Thanks for your comments... Three personal accounts that might
make you feel better about your decision to stay active to 20. (or might not,
but at least you'll understand more of my reason for asking)

1) Dad did mostly IT work in the Army in the 70's. "on the internet
before Al Gore" he likes to say. He left the Army as an O-3 in 1978 with 7.5yrs in to go into the private defense contractor world.
Pops says it was for the benefit of the family, and I know he had good intentions... We still moved quite a bit (not as much or as far
as if he'd stayed in, granted) but dad initially got substantial pay jumps and life was good.
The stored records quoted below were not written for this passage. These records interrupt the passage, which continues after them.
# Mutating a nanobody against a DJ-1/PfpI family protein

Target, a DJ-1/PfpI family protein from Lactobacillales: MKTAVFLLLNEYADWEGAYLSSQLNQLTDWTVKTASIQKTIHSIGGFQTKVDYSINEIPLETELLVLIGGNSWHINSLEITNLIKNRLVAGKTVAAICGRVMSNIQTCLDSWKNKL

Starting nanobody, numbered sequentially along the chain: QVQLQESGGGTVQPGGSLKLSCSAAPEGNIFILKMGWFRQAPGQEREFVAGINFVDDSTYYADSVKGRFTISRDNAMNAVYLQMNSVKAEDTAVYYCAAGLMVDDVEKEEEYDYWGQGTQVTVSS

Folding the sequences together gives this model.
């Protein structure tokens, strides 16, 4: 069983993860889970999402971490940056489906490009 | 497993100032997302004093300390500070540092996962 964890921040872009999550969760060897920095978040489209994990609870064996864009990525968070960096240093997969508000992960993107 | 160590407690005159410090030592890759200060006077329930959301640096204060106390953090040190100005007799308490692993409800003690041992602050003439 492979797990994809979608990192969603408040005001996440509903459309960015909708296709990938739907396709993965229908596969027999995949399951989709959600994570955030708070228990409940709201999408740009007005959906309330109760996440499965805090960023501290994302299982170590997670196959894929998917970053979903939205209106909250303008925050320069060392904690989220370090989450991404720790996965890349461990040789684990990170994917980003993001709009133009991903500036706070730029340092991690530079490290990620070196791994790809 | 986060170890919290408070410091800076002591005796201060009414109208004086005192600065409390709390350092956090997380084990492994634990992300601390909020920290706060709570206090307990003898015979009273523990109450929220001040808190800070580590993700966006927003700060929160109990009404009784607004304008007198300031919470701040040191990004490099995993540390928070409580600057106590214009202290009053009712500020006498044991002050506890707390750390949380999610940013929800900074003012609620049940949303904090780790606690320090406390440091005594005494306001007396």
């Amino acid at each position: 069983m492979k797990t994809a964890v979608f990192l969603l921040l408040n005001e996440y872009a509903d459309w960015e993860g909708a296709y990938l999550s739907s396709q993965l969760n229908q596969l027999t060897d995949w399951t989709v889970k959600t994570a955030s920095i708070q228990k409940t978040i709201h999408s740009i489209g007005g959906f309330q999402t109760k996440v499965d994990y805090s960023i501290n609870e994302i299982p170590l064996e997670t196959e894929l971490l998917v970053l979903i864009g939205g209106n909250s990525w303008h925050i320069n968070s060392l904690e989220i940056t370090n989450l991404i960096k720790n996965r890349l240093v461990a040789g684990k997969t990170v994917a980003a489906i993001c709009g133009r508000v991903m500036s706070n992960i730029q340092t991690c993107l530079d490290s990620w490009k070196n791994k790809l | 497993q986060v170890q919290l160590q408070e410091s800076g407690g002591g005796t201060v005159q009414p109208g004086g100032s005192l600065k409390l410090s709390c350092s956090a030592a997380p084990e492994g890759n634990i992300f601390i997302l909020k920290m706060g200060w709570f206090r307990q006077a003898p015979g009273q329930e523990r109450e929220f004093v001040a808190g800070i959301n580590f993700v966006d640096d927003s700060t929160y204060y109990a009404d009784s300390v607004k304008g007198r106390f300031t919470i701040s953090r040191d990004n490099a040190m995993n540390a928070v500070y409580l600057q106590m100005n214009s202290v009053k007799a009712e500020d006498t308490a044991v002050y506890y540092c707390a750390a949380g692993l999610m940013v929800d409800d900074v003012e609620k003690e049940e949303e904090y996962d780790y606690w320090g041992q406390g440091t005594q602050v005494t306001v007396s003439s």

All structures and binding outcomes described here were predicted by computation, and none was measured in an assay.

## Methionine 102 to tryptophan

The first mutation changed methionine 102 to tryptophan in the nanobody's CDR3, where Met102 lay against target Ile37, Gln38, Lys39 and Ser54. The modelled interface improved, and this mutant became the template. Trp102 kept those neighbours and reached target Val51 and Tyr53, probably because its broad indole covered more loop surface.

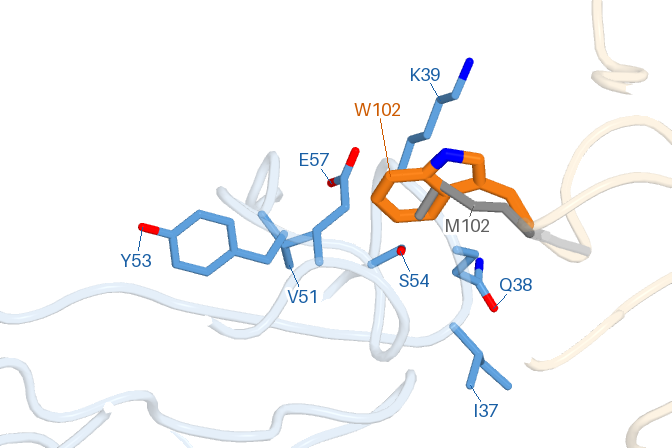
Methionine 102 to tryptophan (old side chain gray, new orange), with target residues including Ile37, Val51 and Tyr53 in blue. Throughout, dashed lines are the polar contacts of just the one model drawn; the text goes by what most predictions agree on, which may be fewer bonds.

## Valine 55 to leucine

Fastforward several years, and several employers later. Work came in
shorter and shorter durations and new jobs got harder and harder to find.
Long periods of un/underemployment became common for dad. "IT is
h*ll on old folks" I'd frequently hear him say. He's convinced age discrimination
is rampant these days, and I can't contradict him.

I know military life is hard on families, but personally I'd have taken a few years of
seeing less of my dad if it meant I didn't have to see him get beat up so badly
by an insane "job/ worry about company losing contract/ lose job/unemployment/
job fair/no replies/ finally get new job" cycle that lasted decades,
well into his 50's when he'd have much rather been golfing.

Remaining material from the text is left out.